#### [TASK ITEM]
Restate word for word the lines of the material below, from the line with "# Side-chain replacements" to the line with "In silico complex, binder", both lines included, and no others.
== == ==
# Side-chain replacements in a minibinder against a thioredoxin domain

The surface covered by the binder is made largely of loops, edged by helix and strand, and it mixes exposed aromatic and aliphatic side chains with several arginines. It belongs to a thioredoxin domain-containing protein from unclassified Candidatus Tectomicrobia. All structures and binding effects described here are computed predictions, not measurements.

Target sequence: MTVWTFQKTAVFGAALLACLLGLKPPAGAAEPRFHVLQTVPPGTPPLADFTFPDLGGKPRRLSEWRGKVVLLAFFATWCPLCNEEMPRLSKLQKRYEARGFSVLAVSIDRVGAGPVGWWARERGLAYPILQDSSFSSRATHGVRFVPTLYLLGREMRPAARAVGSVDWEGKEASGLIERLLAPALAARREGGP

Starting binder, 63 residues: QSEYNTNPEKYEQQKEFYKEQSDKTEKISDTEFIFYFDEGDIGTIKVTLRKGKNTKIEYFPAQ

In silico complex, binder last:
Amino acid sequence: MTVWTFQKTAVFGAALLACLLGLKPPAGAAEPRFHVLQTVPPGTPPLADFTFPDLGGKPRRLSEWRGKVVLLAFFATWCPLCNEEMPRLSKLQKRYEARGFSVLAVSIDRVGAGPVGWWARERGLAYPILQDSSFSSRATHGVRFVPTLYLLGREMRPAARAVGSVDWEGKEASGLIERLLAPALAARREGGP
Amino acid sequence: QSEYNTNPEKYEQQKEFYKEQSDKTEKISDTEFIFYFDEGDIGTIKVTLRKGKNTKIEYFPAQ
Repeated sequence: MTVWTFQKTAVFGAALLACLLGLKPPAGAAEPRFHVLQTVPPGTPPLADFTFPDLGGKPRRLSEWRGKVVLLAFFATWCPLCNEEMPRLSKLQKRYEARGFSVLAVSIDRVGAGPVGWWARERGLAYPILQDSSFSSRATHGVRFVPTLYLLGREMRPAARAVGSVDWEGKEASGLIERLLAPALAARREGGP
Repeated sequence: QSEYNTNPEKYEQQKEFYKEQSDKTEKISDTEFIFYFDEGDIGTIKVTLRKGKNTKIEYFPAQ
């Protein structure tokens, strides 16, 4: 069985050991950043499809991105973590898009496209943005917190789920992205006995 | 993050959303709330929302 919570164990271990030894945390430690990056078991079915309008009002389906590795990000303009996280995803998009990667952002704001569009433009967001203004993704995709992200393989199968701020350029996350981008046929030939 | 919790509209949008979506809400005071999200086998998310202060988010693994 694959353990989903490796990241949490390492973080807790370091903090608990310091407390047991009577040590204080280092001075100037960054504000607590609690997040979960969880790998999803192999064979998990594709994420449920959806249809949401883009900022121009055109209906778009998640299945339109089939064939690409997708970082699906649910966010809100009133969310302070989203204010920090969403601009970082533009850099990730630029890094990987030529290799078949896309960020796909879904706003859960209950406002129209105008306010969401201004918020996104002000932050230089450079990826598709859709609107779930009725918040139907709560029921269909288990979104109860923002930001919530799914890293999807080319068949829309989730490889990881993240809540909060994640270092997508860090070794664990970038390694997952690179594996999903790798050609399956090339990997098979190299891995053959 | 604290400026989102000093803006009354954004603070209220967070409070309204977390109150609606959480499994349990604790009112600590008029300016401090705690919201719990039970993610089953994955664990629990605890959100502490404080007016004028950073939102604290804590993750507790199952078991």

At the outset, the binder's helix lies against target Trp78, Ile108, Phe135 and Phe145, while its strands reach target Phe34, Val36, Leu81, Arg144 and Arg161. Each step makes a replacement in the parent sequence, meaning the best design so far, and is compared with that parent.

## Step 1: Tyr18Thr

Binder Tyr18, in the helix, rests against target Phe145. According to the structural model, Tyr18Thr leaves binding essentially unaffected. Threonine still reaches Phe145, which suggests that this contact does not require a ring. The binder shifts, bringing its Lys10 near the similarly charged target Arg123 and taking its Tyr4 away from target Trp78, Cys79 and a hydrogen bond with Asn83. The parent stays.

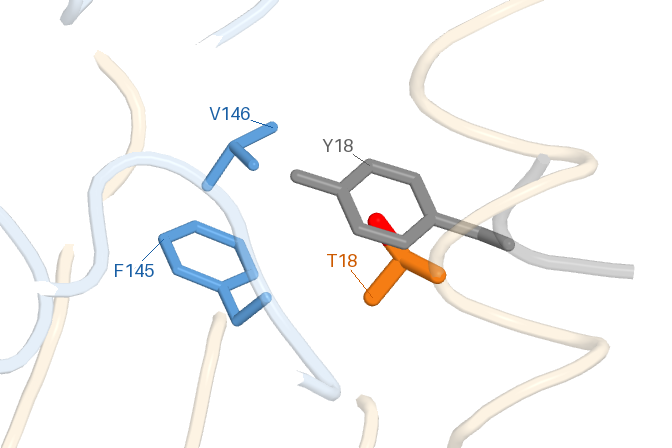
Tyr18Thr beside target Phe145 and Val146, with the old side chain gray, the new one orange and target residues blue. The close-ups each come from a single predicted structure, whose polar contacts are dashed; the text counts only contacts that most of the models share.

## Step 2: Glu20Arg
== == ==
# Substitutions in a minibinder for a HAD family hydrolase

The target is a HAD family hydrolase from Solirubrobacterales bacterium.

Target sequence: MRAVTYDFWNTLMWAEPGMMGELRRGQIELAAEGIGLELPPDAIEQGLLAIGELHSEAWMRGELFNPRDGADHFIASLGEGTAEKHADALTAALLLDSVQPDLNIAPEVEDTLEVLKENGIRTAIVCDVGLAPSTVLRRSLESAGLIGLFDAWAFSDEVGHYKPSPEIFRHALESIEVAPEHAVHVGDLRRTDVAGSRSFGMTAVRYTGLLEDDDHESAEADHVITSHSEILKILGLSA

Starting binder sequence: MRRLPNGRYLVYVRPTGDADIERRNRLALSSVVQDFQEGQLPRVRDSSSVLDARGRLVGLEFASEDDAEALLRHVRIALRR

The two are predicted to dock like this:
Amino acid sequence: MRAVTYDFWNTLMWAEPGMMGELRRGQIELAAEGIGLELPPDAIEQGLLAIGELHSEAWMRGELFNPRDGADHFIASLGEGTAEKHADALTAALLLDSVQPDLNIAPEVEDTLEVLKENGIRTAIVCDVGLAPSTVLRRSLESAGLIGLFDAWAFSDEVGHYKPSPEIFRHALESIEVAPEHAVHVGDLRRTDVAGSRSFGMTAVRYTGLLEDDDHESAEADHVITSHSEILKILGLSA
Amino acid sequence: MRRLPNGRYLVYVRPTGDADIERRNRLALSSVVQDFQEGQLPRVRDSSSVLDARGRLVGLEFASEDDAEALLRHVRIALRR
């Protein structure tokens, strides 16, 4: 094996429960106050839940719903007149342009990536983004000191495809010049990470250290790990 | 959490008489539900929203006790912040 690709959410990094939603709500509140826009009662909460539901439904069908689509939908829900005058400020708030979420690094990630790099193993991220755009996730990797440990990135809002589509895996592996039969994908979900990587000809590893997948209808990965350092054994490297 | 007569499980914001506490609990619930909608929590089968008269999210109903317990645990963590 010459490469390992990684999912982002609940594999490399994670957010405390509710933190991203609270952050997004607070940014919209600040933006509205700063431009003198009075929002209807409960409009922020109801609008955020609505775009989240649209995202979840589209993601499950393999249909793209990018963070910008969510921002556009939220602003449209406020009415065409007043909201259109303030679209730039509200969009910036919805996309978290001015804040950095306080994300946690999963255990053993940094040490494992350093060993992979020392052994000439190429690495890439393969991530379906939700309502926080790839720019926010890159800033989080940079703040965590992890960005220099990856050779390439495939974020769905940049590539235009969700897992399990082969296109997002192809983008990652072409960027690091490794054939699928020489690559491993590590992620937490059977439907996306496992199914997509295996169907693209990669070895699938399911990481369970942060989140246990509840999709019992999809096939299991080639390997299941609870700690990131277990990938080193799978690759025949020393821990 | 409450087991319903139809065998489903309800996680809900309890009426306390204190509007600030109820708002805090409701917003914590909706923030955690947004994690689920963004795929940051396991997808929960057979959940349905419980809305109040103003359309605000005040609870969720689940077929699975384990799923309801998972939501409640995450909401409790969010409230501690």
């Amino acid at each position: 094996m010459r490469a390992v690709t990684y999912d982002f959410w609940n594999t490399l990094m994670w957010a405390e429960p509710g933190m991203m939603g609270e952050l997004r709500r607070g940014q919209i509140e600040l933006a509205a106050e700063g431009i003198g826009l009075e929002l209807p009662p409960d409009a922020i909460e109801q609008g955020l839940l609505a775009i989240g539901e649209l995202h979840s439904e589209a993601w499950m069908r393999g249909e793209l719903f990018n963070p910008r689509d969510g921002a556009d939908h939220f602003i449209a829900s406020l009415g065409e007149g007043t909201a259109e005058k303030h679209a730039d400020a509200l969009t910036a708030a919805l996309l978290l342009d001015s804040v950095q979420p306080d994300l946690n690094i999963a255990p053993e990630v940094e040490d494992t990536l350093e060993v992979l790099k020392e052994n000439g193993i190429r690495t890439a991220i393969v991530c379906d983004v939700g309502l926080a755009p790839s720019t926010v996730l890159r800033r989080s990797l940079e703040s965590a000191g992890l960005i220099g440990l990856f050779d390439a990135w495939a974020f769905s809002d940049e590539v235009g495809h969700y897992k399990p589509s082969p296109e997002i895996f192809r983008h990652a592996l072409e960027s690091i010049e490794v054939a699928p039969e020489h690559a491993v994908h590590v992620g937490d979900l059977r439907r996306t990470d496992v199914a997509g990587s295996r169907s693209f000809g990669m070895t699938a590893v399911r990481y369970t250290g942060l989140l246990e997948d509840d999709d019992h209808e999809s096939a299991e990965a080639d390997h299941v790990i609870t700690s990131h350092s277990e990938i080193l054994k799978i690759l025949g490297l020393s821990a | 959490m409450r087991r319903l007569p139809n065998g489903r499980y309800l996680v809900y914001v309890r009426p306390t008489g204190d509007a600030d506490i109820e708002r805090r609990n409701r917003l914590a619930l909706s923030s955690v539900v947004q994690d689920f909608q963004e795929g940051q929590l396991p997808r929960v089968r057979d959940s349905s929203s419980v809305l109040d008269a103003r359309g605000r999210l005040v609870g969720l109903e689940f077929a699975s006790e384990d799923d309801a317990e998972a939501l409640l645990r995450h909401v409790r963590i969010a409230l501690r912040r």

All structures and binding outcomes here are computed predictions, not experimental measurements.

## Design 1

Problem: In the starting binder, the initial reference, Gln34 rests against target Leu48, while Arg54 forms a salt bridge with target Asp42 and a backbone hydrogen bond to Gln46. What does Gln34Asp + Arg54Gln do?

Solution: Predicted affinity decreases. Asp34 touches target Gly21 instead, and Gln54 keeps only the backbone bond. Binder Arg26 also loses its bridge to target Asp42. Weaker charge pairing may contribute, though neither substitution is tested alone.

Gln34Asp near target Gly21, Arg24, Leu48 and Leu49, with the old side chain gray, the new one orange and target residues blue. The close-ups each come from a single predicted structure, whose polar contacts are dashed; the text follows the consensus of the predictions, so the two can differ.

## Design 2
== == ==
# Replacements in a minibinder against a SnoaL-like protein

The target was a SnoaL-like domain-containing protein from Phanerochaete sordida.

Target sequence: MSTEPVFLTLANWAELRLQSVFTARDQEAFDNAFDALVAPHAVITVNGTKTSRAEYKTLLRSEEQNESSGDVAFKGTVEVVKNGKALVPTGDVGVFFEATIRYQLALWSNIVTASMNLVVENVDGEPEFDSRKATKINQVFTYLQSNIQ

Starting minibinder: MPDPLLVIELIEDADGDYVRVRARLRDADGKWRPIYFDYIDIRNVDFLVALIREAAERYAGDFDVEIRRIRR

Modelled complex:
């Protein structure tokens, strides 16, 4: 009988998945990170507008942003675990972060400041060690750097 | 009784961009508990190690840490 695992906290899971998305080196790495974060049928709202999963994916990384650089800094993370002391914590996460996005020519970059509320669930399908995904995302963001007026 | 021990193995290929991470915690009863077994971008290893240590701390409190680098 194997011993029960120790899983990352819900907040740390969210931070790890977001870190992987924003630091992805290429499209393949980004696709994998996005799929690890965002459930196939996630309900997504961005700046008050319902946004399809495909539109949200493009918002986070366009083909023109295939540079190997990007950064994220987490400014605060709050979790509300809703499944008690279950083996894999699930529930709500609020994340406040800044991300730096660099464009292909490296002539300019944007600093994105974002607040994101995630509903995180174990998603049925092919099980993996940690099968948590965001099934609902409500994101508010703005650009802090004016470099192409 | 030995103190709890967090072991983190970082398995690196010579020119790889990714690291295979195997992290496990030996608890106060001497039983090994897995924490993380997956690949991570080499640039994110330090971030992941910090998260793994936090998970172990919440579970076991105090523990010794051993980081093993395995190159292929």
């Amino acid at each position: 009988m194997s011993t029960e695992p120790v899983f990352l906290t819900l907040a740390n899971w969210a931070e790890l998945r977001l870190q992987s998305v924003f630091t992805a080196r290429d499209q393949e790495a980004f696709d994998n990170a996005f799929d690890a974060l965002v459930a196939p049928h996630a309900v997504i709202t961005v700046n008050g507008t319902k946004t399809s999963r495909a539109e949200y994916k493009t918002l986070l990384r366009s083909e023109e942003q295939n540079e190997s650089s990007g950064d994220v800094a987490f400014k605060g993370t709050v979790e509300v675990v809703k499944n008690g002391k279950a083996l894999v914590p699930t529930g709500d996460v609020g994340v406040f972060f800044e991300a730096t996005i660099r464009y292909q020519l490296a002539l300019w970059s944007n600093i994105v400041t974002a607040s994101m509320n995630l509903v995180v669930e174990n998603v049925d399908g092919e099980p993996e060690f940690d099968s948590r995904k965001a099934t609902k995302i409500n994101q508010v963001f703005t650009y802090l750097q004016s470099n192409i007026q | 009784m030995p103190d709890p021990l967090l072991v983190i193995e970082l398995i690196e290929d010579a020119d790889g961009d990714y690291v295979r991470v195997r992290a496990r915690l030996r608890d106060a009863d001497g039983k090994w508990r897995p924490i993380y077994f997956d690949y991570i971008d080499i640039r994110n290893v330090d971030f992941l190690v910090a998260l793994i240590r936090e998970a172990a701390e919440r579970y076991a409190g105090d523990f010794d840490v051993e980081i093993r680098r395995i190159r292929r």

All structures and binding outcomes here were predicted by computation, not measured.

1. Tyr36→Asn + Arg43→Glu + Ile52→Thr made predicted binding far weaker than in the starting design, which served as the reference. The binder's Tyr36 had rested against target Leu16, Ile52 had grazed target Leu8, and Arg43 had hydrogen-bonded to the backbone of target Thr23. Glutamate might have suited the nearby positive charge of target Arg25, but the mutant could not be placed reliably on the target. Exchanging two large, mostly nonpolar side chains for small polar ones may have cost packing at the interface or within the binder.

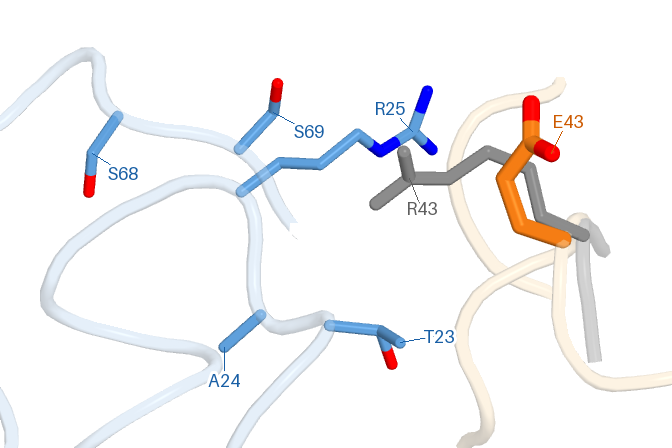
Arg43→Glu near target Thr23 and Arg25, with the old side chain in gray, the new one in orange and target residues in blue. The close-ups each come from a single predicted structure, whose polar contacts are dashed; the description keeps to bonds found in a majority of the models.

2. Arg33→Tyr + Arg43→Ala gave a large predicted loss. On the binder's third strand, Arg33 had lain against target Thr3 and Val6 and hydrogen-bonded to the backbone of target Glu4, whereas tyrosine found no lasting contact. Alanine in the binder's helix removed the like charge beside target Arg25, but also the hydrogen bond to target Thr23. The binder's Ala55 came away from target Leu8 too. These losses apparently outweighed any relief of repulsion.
== == ==
#### [COMPLETED TASK]
# Side-chain replacements in a minibinder against a thioredoxin domain

The surface covered by the binder is made largely of loops, edged by helix and strand, and it mixes exposed aromatic and aliphatic side chains with several arginines. It belongs to a thioredoxin domain-containing protein from unclassified Candidatus Tectomicrobia. All structures and binding effects described here are computed predictions, not measurements.

Target sequence: MTVWTFQKTAVFGAALLACLLGLKPPAGAAEPRFHVLQTVPPGTPPLADFTFPDLGGKPRRLSEWRGKVVLLAFFATWCPLCNEEMPRLSKLQKRYEARGFSVLAVSIDRVGAGPVGWWARERGLAYPILQDSSFSSRATHGVRFVPTLYLLGREMRPAARAVGSVDWEGKEASGLIERLLAPALAARREGGP

Starting binder, 63 residues: QSEYNTNPEKYEQQKEFYKEQSDKTEKISDTEFIFYFDEGDIGTIKVTLRKGKNTKIEYFPAQ

In silico complex, binder last:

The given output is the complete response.